I have learned a lot more about Picasso and 'Les Demoiselles' after all the research I have done about the piece. Firstly, before researching this piece I never knew that the woman on the far left in Picasso's sketchbooks bears the outlines of the medical student who had been removed by Picasso. Secondly, for some reason I had always thought that Picasso may have just created this masterpiece on a spur of the moment without much preparation so obviously it came as a huge surprise to me when I discovered he had prepared hundreds of sketches and preparatory work for the piece itself. Finally, it was surprising to discover that the composition of the painting may have looked completely different if Picasso had have completed it any earlier than he did. It is funny to think that we may be looking at something completely different with a completely different opinion if were not for Picasso's determination to outclass his avant-garde rivals.
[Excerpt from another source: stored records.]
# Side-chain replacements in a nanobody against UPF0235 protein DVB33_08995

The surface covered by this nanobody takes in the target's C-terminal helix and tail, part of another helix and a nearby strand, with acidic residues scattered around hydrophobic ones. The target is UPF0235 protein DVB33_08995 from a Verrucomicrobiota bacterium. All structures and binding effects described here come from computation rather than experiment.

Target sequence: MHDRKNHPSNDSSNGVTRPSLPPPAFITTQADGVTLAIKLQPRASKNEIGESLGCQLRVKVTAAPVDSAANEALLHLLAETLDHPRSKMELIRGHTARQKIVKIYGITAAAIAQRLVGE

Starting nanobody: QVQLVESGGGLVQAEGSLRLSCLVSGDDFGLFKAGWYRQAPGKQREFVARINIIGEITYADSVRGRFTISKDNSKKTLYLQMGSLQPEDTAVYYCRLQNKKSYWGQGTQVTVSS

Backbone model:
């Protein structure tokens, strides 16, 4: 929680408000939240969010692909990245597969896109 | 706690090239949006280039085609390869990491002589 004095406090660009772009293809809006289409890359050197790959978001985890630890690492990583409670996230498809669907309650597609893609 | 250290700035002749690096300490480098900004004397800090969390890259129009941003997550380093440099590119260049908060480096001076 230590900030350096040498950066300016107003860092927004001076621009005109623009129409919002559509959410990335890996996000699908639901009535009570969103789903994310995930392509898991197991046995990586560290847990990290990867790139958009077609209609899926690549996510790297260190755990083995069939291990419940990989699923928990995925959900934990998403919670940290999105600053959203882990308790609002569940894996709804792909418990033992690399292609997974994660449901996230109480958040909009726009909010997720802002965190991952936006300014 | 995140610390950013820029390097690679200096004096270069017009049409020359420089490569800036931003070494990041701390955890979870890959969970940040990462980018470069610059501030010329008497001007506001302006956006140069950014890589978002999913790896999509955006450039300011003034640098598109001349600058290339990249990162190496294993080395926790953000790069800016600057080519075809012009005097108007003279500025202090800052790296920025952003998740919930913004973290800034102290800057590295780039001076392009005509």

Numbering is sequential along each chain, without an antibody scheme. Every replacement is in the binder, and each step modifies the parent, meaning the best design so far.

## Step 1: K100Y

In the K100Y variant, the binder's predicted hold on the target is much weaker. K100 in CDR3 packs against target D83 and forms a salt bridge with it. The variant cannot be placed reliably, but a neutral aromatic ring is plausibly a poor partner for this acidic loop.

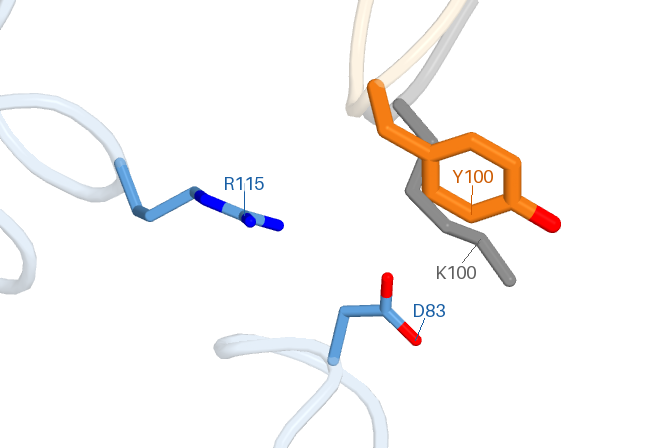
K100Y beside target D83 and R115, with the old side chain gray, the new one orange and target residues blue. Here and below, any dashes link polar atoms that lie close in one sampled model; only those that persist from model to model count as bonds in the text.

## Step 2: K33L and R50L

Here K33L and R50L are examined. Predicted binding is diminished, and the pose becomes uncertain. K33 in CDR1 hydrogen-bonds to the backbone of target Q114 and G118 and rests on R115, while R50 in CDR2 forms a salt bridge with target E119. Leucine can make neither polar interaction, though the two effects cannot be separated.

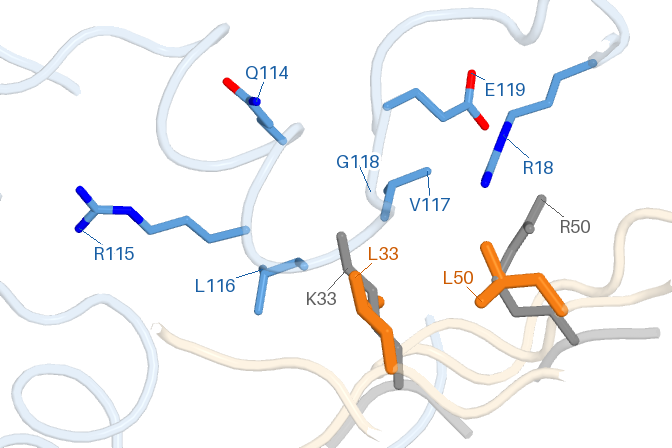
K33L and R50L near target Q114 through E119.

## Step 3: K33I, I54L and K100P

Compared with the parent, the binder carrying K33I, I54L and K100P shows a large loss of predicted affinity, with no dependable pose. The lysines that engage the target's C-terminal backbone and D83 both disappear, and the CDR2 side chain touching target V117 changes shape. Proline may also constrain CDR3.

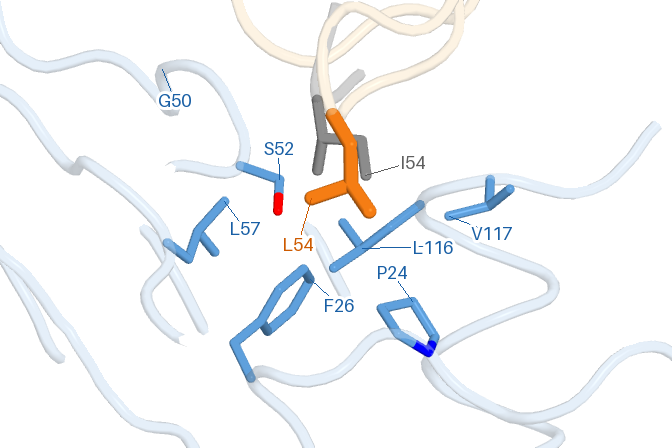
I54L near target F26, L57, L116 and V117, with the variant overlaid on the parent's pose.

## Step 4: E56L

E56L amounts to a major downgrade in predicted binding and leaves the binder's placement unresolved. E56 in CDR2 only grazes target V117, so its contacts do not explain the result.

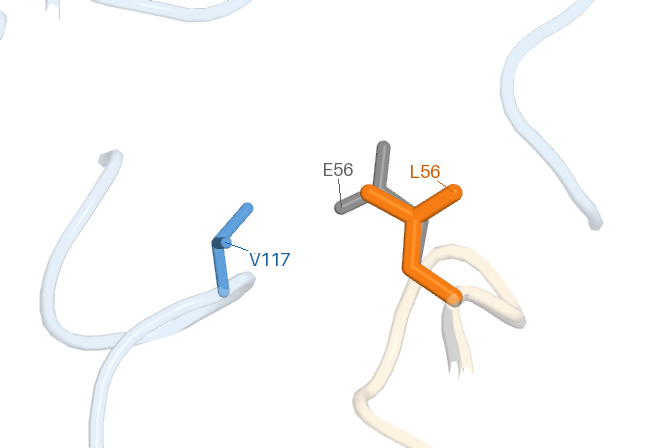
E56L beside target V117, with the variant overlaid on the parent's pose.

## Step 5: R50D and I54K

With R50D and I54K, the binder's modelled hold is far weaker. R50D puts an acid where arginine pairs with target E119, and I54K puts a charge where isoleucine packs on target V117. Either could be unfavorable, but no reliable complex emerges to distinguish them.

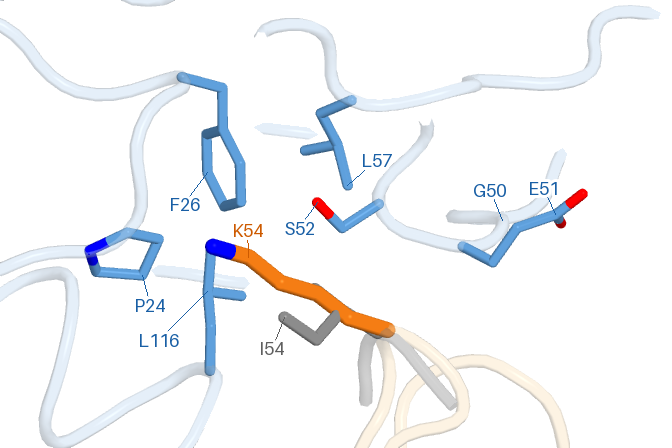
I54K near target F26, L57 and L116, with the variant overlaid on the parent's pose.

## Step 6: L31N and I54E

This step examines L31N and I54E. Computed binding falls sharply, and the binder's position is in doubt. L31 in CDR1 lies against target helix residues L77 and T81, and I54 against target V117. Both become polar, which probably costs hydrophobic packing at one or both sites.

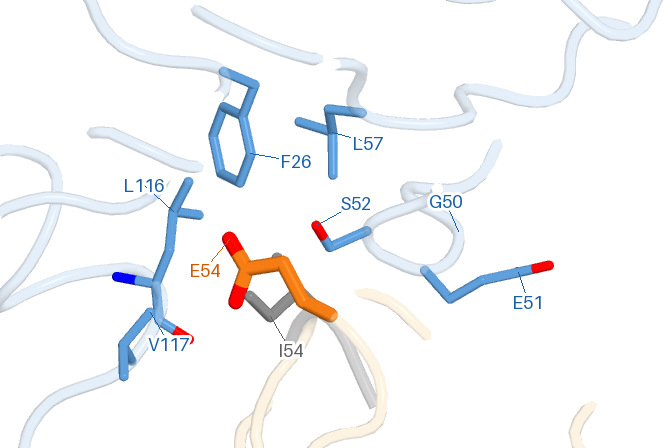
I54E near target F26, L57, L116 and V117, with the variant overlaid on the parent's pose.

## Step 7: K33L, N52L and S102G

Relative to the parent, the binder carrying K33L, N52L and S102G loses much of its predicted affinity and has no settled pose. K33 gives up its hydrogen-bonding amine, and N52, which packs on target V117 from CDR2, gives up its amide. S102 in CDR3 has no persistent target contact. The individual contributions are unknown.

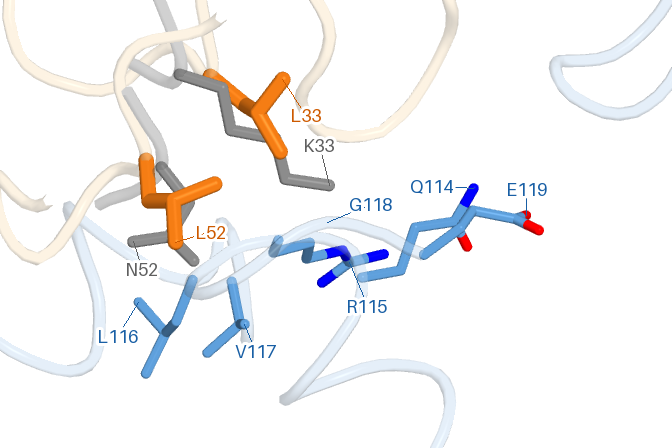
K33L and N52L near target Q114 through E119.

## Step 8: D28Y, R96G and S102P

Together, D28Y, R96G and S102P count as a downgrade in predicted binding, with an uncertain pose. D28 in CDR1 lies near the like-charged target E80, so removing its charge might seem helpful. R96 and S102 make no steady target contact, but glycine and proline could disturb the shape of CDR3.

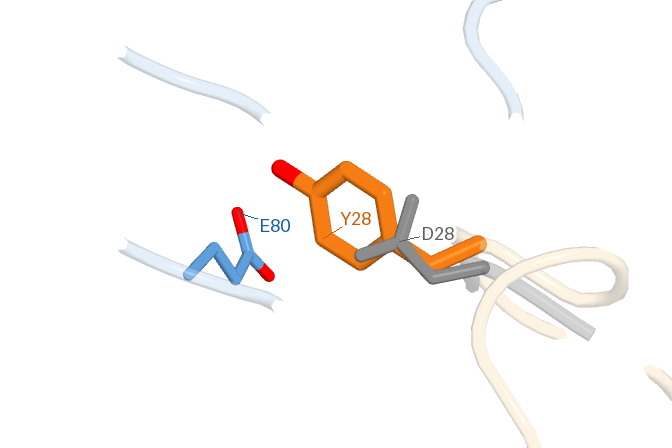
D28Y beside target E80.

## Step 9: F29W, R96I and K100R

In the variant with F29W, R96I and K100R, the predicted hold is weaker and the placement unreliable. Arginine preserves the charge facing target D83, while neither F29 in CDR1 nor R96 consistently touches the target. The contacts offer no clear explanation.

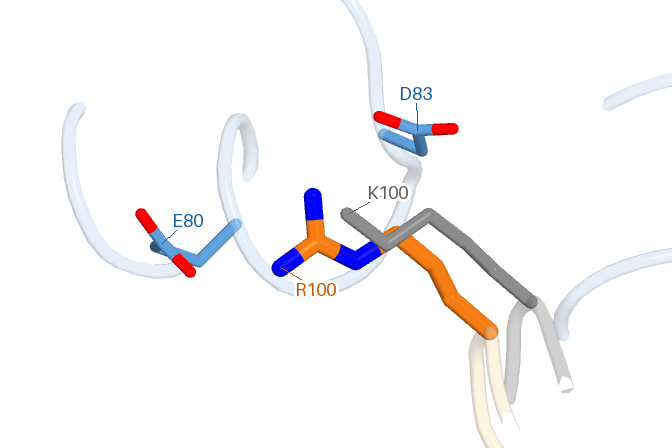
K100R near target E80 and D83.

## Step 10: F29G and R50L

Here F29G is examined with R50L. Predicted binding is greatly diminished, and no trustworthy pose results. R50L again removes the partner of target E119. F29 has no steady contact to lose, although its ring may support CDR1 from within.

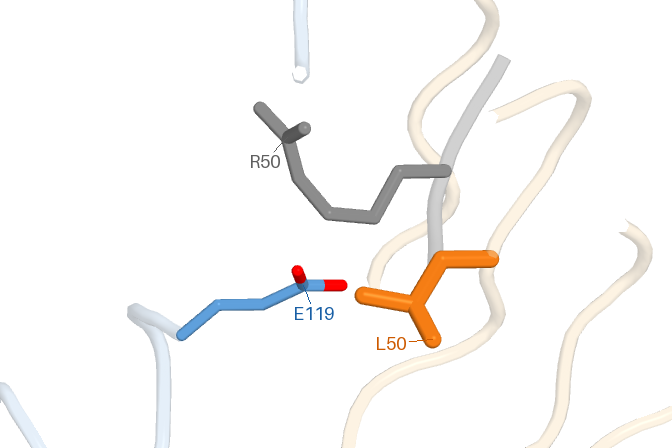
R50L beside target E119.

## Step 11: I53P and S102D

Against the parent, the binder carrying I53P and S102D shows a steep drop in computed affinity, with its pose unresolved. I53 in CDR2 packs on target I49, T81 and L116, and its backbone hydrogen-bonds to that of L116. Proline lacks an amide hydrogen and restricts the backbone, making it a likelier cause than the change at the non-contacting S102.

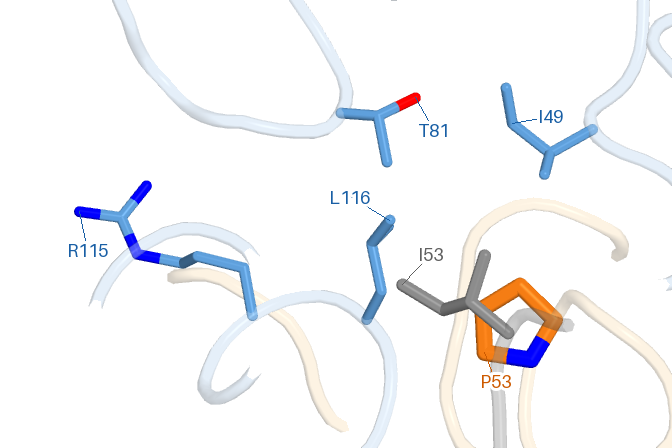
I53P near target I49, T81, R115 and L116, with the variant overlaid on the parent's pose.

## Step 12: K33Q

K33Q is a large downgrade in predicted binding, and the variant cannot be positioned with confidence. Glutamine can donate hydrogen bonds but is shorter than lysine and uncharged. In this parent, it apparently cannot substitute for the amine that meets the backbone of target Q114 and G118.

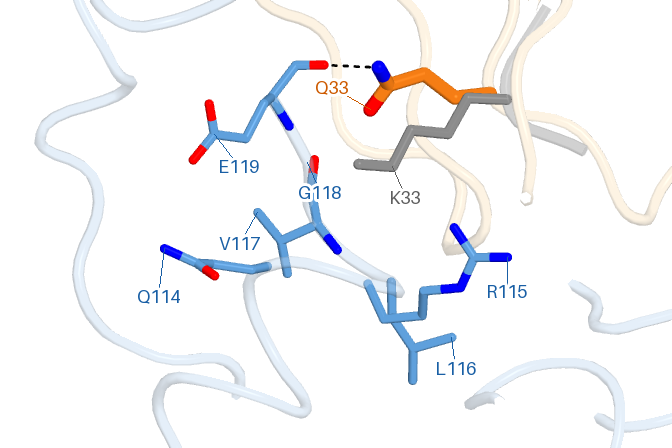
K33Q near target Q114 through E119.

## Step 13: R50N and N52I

Overall my reactions to this piece have completely changed since seeing it in New York. If I ever see it again I will look at it completely differently. I have come to the conclusion that Picasso put a lot of time and consideration into creating 'Les Demoiselles d'Avignon'. This is evident from the mastery Picasso employs which is clearly visible in the piece itself. I have learned a valuable lesson from researching this piece and discovering interesting details about Picasso's work on it. After finding out that Picasso struggled with the appearance of the figures in the painting for many months and then created this magnificent work, it will motivate me and help me to overcome the many struggles i may have to endure while creating my own pieces.